I mentioned the Three Stooges earlier, didn't I?

In the long term, all of this is completely meaningless. The vast majority of shares in these companies DON'T change hands in any given week, so the company losing 10% of its market capitalization simply means that the small fraction of the company's shares being bought and sold right now are fetching a different price. It doesn't mean the company you own a chunk of is any different. It only has any meaning at all if you're going to buy or sell shares right now.

An analogy I like to use is waves crashing on a beach. If you need to go down and fill up a bucket of water RIGHT NOW, it matters where the water line is right now. It may be high tide or low tide, and the water line moves with every wave that crashes in and rolls back.
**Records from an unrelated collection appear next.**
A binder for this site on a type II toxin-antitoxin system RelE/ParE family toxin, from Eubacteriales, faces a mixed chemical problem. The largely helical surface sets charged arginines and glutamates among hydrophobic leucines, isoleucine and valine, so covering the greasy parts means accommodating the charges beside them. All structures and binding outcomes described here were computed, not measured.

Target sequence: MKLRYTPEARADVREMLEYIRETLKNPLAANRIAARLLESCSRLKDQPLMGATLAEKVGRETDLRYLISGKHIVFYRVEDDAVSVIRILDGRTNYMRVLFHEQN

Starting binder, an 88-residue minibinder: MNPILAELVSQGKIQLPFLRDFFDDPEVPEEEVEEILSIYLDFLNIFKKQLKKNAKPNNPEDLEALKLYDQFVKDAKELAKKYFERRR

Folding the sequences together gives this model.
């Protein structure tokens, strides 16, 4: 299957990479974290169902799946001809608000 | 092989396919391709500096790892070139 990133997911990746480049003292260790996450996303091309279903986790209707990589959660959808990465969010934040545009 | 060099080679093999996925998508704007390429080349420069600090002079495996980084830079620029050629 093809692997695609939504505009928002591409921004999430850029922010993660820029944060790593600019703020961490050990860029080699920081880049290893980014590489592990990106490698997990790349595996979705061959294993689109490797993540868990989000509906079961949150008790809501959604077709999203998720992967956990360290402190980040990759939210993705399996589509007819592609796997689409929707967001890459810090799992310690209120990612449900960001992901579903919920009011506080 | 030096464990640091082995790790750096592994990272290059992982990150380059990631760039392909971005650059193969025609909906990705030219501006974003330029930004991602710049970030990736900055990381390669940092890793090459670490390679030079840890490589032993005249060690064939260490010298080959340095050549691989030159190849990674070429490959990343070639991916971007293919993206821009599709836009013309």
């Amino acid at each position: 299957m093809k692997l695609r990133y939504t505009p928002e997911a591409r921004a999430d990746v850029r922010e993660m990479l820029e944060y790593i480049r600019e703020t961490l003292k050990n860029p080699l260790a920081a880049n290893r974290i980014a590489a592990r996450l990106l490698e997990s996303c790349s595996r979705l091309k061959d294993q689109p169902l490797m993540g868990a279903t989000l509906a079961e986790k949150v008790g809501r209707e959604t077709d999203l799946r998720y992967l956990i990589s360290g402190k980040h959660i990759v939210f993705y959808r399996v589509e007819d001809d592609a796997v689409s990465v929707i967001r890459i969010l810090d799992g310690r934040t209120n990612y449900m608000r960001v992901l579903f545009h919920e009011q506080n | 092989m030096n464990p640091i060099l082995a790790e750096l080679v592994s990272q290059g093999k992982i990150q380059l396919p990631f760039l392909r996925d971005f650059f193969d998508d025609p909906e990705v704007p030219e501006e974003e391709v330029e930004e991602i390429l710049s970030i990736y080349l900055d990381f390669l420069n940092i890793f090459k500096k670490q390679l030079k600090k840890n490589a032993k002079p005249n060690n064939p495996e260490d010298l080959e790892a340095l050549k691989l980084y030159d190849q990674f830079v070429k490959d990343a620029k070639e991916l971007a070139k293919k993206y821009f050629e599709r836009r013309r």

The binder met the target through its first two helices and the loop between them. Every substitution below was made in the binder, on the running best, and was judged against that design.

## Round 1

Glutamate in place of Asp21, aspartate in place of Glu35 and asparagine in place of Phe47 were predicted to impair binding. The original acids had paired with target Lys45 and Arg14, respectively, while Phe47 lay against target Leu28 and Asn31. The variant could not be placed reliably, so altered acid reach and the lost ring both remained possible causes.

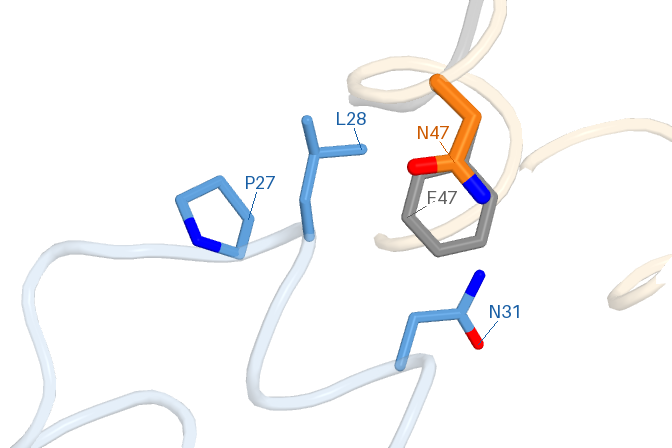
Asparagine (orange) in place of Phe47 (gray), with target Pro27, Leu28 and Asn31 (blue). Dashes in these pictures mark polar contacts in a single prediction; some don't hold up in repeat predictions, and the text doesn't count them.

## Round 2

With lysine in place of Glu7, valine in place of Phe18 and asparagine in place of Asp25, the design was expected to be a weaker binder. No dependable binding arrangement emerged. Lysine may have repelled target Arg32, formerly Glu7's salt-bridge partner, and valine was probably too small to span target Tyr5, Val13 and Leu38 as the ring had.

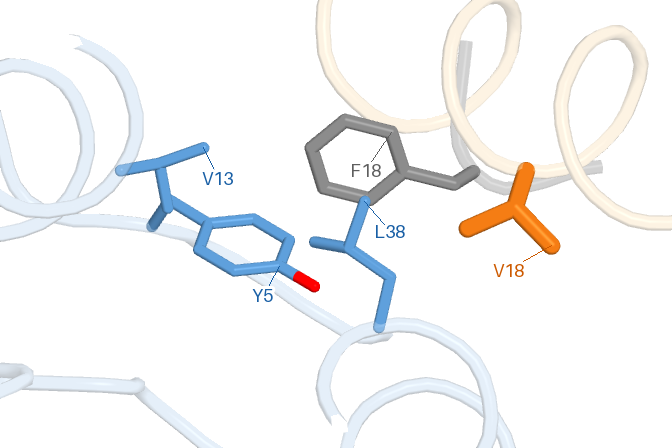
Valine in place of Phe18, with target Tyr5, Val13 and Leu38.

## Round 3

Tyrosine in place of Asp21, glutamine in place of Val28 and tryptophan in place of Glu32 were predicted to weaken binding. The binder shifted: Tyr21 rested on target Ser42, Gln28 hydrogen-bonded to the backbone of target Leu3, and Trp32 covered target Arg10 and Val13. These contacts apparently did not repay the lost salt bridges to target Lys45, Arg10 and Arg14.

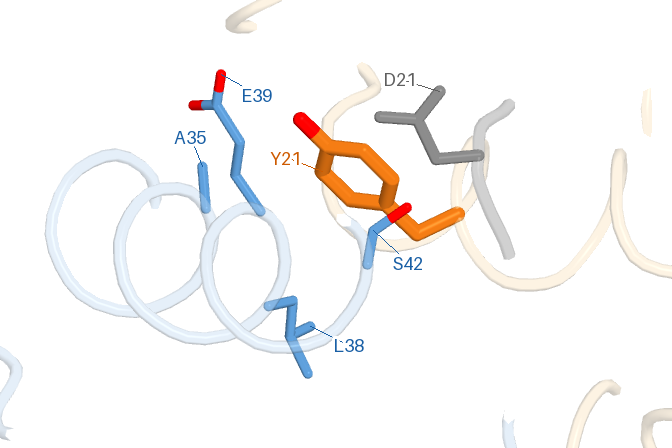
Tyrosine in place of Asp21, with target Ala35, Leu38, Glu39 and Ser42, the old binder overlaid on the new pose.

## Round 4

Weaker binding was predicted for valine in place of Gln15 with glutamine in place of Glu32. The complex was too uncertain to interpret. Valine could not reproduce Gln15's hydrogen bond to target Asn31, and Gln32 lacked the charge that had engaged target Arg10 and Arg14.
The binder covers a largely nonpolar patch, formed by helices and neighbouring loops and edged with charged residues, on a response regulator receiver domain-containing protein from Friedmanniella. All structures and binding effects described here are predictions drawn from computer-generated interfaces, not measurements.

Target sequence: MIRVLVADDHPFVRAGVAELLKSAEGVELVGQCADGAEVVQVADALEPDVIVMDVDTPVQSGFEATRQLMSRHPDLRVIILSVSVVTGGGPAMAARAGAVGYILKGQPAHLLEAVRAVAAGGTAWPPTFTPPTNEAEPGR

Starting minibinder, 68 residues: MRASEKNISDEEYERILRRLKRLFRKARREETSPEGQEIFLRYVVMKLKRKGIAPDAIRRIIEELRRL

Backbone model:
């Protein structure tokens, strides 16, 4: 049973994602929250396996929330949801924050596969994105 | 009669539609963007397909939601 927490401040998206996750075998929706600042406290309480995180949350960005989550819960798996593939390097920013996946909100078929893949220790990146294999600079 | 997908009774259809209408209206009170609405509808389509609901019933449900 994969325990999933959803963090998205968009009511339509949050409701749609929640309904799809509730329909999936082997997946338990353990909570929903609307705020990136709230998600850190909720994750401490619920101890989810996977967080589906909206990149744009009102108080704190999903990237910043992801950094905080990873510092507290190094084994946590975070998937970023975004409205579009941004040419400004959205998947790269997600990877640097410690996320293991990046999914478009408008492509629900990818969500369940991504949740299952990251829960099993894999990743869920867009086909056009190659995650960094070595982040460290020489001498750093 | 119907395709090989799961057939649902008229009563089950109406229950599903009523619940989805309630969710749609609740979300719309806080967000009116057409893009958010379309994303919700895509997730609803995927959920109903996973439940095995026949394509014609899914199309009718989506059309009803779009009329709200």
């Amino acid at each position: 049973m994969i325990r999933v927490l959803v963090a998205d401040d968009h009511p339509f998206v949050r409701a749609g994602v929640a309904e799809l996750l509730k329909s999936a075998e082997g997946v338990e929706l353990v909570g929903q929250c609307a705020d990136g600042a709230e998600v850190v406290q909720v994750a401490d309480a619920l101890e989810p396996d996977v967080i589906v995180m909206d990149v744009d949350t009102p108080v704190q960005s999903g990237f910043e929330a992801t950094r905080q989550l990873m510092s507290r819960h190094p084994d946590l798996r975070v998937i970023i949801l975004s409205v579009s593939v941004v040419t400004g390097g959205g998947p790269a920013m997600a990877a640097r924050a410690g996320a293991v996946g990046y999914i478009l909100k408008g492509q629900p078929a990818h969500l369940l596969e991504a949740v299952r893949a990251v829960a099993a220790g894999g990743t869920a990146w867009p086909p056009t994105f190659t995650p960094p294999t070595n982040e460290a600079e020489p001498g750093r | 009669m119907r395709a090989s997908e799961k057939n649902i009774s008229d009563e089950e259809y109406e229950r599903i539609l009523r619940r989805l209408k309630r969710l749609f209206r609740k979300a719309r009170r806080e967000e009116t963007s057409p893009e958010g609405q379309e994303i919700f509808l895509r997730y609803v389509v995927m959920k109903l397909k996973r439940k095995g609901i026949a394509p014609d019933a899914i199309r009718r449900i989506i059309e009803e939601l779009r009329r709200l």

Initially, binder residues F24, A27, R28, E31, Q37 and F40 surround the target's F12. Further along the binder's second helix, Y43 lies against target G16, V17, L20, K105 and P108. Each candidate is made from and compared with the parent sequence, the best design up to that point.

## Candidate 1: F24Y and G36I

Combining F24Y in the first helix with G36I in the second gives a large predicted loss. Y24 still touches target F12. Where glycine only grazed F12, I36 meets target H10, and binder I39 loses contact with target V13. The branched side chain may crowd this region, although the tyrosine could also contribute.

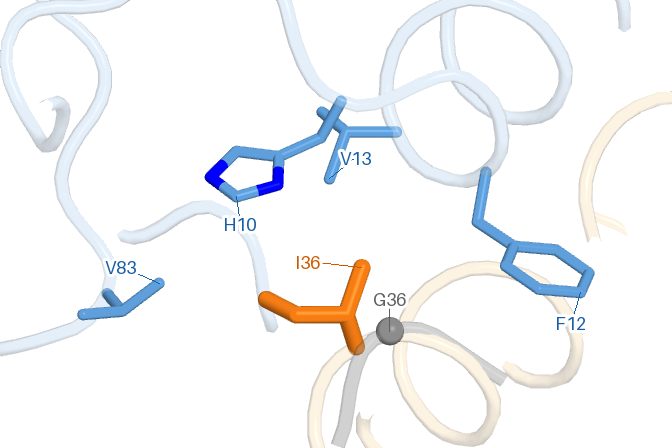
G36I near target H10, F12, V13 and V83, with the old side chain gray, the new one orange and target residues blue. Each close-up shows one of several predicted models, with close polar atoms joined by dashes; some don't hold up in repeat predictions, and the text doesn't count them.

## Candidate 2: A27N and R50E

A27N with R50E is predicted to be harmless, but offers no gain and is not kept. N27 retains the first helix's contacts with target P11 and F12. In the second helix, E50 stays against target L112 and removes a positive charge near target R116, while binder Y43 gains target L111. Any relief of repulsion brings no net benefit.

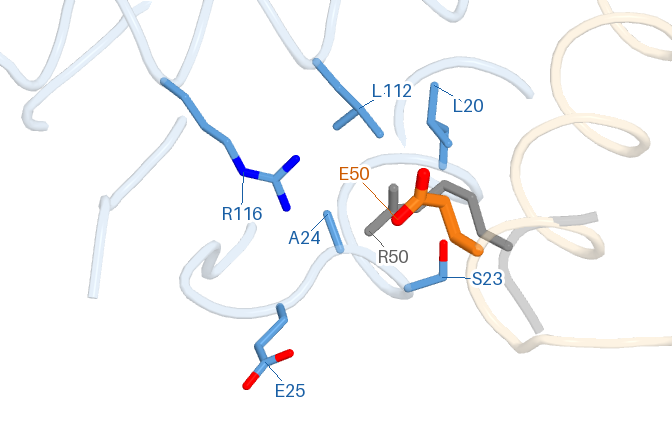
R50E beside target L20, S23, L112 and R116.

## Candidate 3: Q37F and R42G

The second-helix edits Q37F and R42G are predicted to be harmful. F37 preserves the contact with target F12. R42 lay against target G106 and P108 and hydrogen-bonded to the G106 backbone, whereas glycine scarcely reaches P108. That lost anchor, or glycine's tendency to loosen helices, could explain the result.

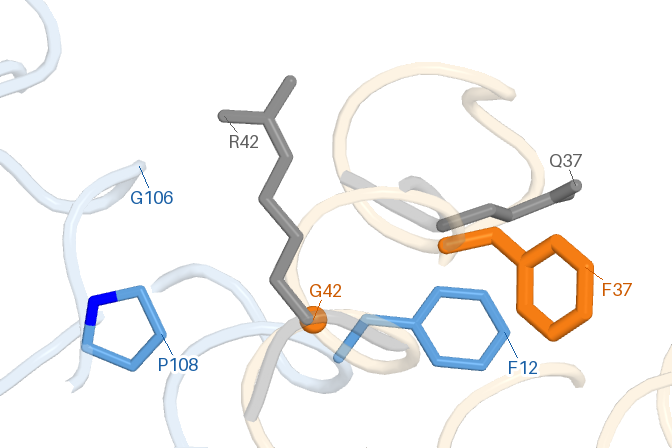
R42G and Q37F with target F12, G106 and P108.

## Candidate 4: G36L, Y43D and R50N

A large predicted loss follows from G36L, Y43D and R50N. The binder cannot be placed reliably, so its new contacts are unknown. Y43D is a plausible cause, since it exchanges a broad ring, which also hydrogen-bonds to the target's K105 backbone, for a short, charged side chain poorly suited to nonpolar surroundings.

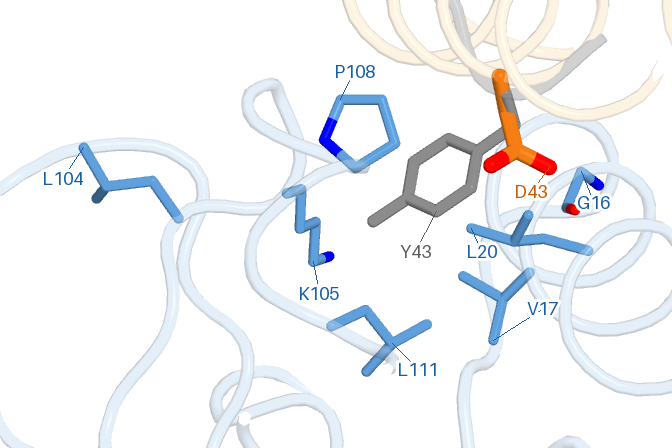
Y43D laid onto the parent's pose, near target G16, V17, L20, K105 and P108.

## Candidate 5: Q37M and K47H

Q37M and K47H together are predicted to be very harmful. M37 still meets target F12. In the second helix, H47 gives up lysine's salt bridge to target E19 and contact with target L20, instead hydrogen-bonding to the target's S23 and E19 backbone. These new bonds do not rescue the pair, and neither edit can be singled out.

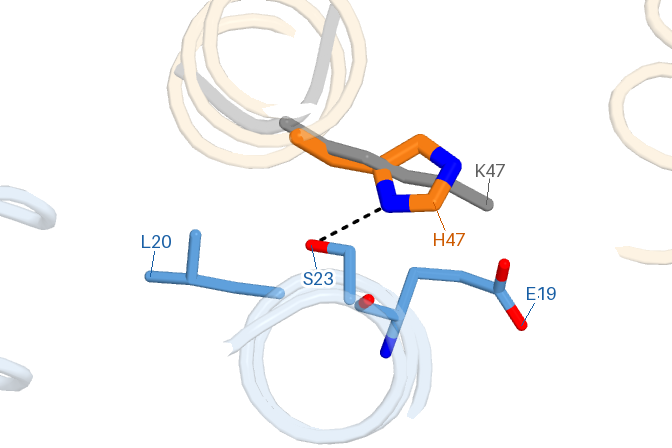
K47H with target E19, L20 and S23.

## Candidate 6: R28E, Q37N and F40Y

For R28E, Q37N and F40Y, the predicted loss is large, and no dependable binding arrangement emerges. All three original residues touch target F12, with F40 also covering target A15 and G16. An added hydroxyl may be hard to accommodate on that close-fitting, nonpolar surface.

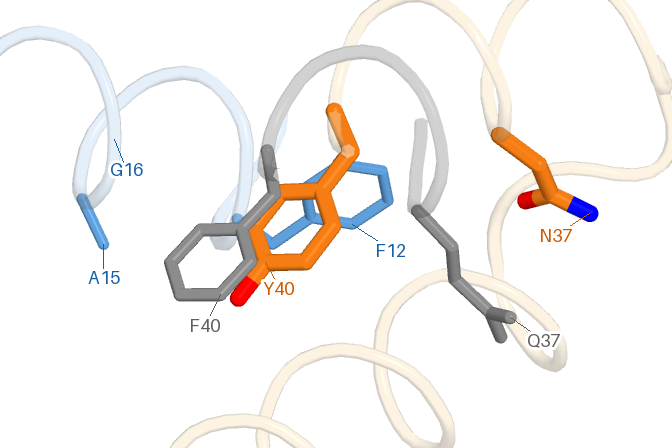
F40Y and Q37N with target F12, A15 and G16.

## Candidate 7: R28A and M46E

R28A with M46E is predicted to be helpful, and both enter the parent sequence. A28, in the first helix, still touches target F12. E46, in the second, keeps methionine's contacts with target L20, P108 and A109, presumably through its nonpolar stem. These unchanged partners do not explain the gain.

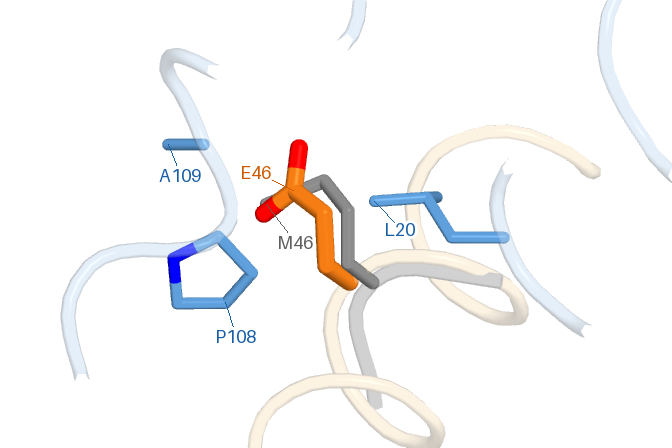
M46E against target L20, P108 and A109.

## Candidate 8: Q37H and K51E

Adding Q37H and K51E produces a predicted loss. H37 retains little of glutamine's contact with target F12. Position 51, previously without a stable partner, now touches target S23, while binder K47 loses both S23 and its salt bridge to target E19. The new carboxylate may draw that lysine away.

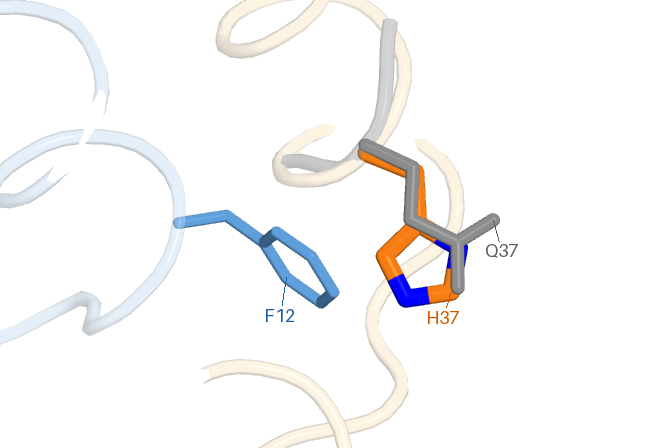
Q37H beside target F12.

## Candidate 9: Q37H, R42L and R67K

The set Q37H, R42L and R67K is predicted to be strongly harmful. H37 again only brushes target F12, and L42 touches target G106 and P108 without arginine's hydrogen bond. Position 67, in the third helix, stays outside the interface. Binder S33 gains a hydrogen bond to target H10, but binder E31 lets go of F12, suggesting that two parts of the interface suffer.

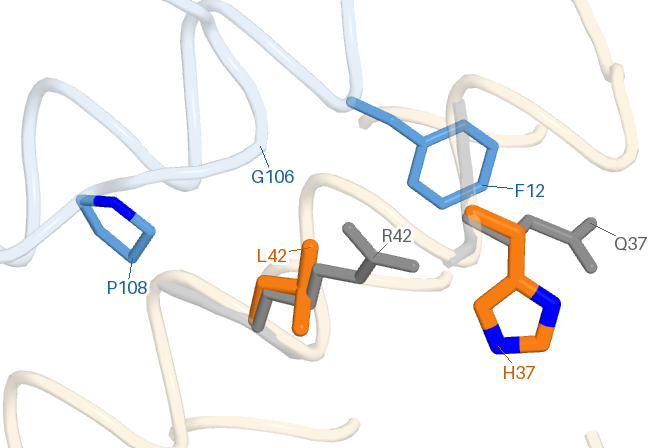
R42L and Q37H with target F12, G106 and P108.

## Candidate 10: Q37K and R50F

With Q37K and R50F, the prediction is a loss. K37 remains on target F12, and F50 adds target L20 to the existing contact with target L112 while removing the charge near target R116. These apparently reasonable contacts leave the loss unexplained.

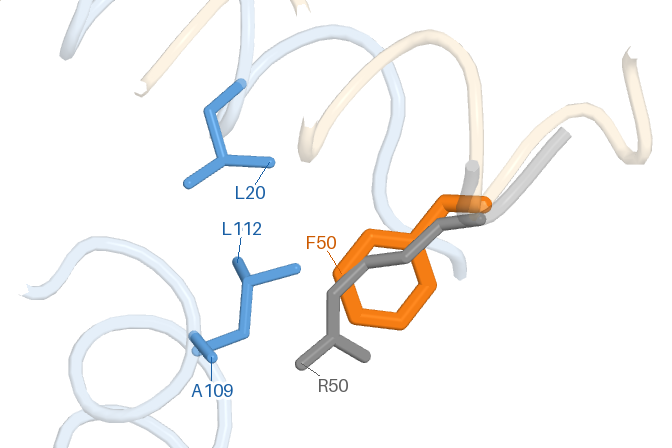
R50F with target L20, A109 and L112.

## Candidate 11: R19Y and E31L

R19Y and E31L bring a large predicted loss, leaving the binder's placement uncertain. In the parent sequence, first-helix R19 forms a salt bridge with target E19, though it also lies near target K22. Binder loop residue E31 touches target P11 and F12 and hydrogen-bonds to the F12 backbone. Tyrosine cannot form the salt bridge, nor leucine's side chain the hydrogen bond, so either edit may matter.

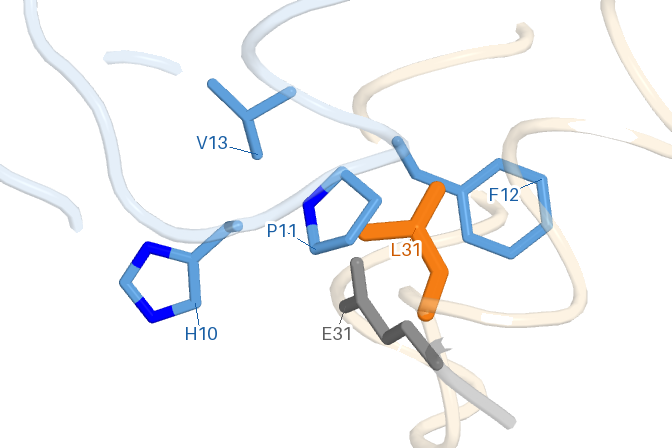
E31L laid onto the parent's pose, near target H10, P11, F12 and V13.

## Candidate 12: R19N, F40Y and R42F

But that doesn't mean the amount of water in the ocean changes 10% in a day. Here in the Rule Maker Portfolio, we're looking at long-term trends like rainfall, evaporation, and melting polar ice caps that actually do change the sea level. Those we can predict, or at least say something meaningful about. Storms like the one going through the market now are the domain of meteorologists, and predictions about the weather, or the market, more than a day or two in advance are about as useful.